Entries taken from a collection:

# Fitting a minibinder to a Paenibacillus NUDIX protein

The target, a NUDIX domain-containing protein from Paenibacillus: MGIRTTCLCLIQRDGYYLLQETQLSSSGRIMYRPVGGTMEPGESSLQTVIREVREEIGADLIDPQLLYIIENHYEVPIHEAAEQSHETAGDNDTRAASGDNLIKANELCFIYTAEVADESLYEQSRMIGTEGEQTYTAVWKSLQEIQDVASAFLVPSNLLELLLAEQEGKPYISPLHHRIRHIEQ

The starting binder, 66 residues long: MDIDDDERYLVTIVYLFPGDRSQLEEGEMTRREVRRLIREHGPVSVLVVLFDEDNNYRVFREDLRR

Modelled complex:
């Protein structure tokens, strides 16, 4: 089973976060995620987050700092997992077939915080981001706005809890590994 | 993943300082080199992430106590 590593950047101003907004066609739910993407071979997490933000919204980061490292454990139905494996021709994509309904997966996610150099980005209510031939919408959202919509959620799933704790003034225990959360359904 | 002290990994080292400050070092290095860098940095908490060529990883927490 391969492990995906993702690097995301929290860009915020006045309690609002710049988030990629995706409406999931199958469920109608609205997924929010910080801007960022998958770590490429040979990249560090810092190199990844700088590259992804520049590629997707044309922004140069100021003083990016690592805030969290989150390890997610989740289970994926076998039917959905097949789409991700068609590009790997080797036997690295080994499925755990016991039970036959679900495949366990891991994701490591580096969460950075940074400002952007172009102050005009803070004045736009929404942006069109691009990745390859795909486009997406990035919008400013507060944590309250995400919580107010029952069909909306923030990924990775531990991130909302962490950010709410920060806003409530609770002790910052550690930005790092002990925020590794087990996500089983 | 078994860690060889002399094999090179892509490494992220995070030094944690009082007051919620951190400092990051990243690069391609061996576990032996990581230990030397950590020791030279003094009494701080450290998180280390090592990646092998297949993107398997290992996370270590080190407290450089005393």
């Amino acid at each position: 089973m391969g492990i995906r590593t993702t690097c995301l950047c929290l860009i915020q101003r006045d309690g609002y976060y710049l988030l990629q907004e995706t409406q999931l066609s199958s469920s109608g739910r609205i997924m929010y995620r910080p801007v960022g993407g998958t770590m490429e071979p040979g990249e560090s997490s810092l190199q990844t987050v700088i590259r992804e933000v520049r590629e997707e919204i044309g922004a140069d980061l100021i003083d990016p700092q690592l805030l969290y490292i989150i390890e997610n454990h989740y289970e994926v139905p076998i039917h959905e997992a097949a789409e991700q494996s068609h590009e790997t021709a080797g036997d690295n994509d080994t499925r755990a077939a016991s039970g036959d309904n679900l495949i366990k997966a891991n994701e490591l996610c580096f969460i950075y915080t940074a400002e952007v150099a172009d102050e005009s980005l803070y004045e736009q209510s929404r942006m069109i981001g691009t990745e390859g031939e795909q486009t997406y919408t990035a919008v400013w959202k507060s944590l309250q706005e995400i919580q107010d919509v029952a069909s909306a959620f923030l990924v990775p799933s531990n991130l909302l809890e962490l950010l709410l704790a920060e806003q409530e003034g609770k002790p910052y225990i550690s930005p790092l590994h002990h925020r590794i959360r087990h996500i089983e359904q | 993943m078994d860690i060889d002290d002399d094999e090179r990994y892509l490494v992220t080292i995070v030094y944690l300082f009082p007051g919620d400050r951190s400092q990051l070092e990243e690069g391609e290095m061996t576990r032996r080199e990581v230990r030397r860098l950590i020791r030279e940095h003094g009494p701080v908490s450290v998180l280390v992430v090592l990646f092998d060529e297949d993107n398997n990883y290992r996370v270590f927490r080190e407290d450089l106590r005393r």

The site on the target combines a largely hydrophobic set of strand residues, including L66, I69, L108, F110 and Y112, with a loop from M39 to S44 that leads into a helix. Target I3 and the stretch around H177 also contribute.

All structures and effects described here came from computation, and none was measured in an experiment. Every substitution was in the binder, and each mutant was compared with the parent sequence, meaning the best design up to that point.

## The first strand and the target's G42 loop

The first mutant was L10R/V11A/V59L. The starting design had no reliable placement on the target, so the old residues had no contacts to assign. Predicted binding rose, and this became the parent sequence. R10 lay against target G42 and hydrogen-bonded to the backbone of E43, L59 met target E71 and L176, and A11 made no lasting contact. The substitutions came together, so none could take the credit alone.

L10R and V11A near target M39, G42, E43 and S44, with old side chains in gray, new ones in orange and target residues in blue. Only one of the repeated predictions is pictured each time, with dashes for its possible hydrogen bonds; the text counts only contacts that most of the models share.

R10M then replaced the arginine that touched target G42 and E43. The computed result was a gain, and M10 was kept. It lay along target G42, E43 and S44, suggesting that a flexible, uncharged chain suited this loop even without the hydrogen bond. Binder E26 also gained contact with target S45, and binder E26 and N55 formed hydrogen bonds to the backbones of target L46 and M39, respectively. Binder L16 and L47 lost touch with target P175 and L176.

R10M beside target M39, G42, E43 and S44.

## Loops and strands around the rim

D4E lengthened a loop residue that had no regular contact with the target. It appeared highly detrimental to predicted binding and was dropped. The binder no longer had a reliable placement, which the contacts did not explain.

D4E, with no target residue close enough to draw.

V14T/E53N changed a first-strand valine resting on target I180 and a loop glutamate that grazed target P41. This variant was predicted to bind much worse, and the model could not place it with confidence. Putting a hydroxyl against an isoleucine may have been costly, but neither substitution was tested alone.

● **EXERCISE BRIEF**: Where does the word "NUDIX" occur in the data? Copy every line that has it.

● **REPLY TO THE TASK**:
# Fitting a minibinder to a Paenibacillus NUDIX protein
The target, a NUDIX domain-containing protein from Paenibacillus: MGIRTTCLCLIQRDGYYLLQETQLSSSGRIMYRPVGGTMEPGESSLQTVIREVREEIGADLIDPQLLYIIENHYEVPIHEAAEQSHETAGDNDTRAASGDNLIKANELCFIYTAEVADESLYEQSRMIGTEGEQTYTAVWKSLQEIQDVASAFLVPSNLLELLLAEQEGKPYISPLHHRIRHIEQ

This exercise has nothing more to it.